#### Your task
Retype word for word the stretch of entries below from the line that has "Client: The first" through the line that has "Y54G is shown beside target L44, I46 and P47.", and omit the pictures.

#### Records for this task
+++

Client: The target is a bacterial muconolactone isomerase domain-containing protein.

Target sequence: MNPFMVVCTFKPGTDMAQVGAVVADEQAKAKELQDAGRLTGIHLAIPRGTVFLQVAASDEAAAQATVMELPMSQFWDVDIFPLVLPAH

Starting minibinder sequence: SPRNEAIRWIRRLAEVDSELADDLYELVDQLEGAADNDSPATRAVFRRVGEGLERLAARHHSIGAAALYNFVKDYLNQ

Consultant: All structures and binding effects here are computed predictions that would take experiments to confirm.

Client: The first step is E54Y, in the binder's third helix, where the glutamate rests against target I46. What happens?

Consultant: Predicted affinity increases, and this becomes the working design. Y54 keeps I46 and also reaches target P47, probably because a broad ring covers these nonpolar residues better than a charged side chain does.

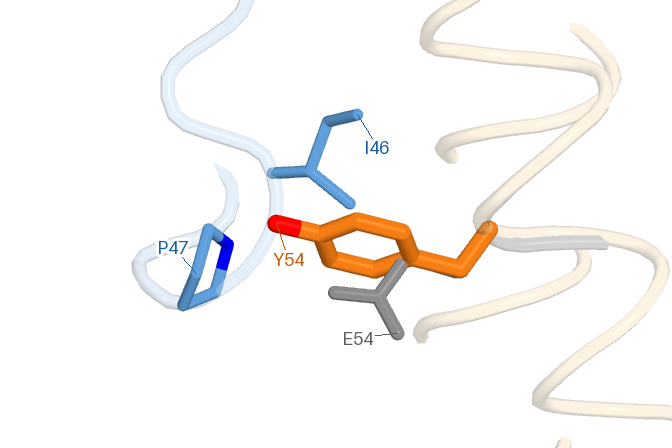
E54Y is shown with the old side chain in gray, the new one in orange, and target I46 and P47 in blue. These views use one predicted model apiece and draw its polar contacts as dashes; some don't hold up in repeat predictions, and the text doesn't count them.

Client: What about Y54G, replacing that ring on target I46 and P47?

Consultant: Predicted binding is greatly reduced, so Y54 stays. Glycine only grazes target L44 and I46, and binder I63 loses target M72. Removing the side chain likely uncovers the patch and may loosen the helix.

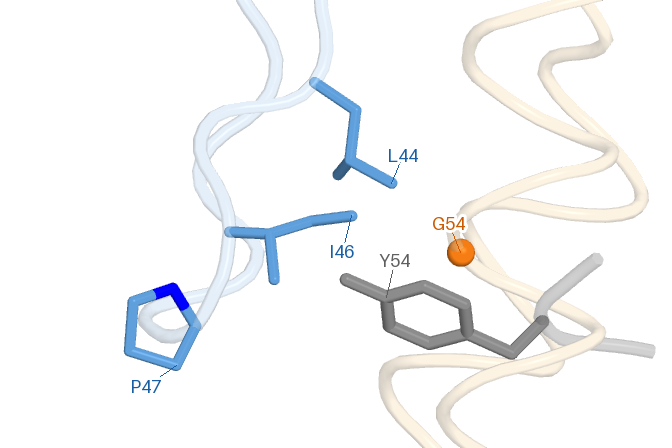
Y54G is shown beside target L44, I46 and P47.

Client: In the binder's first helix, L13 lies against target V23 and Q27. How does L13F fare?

+++

#### Answer box
Client: The first step is E54Y, in the binder's third helix, where the glutamate rests against target I46. What happens?

Consultant: Predicted affinity increases, and this becomes the working design. Y54 keeps I46 and also reaches target P47, probably because a broad ring covers these nonpolar residues better than a charged side chain does.

E54Y is shown with the old side chain in gray, the new one in orange, and target I46 and P47 in blue. These views use one predicted model apiece and draw its polar contacts as dashes; some don't hold up in repeat predictions, and the text doesn't count them.

Client: What about Y54G, replacing that ring on target I46 and P47?

Consultant: Predicted binding is greatly reduced, so Y54 stays. Glycine only grazes target L44 and I46, and binder I63 loses target M72. Removing the side chain likely uncovers the patch and may loosen the helix.

Y54G is shown beside target L44, I46 and P47.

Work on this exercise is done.